若不是这边和林浠达成了协议,他都准备去搅和一下,说不定能把帝华的收购案抢过来了。
醉的人总在说自己没醉。喝多的人总想要喝更多的酒。
因为在醉的当下,人总以为自己清醒到不行。
叶泽言扣住林浠握起酒杯的手腕,按了下来,“别喝了。”
说完,把她指尖都还没点燃的烟一齐夺走。
喝醉的人有时还有一个状态,就是扔人摆布。
林浠顿顿的,全身像是被人按下了慢放键,脑袋昏昏沉沉,耷拉着嘴角每说一句话点一次头,“嗯,不喝了。回家。
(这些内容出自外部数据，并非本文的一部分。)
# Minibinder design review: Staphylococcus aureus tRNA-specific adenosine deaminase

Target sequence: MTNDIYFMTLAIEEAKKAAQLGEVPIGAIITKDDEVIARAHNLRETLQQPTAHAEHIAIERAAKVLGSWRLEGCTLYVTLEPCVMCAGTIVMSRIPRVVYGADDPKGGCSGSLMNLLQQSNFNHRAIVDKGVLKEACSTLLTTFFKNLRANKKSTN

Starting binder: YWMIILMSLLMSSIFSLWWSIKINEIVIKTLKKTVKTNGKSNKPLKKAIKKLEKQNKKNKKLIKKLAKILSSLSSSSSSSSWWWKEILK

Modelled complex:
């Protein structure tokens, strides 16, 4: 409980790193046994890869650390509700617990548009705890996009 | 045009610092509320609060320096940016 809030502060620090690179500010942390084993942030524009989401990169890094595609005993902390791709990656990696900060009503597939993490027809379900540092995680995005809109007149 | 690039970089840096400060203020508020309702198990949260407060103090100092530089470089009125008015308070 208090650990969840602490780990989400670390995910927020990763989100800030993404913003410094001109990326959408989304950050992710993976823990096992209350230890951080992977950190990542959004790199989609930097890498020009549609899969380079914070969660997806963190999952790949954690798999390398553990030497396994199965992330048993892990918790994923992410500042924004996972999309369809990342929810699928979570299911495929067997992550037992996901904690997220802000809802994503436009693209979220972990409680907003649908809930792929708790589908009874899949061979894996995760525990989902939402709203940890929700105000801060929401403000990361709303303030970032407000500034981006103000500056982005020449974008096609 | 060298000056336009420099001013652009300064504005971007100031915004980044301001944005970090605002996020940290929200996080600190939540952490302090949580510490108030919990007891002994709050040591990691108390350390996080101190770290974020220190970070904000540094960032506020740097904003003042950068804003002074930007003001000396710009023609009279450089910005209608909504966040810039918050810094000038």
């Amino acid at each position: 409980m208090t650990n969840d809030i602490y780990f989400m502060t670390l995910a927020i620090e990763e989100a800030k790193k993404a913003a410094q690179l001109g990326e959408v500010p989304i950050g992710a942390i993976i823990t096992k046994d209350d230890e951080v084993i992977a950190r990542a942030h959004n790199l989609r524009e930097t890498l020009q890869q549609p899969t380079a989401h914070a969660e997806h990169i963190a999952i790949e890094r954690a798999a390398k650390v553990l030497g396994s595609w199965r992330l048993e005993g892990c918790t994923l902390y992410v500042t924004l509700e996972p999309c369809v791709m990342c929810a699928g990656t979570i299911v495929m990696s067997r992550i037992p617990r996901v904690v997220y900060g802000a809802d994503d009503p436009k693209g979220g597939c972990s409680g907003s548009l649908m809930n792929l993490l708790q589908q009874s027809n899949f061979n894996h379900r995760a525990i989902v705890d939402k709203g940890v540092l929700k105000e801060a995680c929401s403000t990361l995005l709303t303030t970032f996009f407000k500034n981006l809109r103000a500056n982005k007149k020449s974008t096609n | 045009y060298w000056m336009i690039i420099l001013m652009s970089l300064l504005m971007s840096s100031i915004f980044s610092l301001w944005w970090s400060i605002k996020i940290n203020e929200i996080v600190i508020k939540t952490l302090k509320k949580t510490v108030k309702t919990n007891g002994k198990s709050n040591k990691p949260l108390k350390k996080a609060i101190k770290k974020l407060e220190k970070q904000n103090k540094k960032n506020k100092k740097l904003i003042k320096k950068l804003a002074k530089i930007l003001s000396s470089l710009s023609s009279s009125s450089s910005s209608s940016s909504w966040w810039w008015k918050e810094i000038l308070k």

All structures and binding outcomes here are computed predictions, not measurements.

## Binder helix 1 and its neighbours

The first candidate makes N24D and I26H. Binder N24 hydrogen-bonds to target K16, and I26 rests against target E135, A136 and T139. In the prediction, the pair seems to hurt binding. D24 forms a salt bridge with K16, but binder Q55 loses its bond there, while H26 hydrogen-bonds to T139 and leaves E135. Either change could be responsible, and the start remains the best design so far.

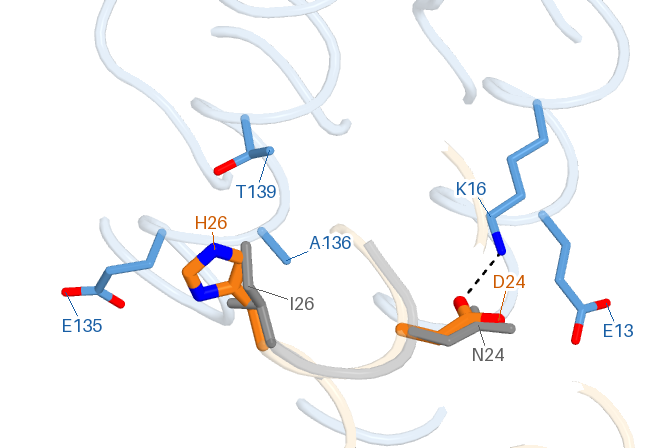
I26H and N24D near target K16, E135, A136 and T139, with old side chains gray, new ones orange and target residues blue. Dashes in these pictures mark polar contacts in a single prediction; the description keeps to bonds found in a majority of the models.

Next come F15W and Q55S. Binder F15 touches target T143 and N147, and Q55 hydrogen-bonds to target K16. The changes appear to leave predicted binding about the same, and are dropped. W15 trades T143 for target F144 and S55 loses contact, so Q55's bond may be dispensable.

”
***
第二天醒来的时候头疼欲裂,眼前一片黑,林浠第一个反应是下床去找布洛芬止痛。
掀开被褥不熟悉环境慢慢被传导入神经,反应过来林浠猛地掀开被褥坐了起来。
这里是酒店么?看不太清周围,起身摸索了半天还被床脚绊到脚趾,十指连心痛得她叫了出来。
全身被酒精浇灌地沉到不行,她坐在地上揉着自己的右脚,缓止着疼痛。
逐渐适应了黑暗,她磕磕绊绊找走到窗边打开窗帘,引入眼帘的是南城的高楼林宇,以及刺眼照进内的阳光,林浠转身避开,打量起房间。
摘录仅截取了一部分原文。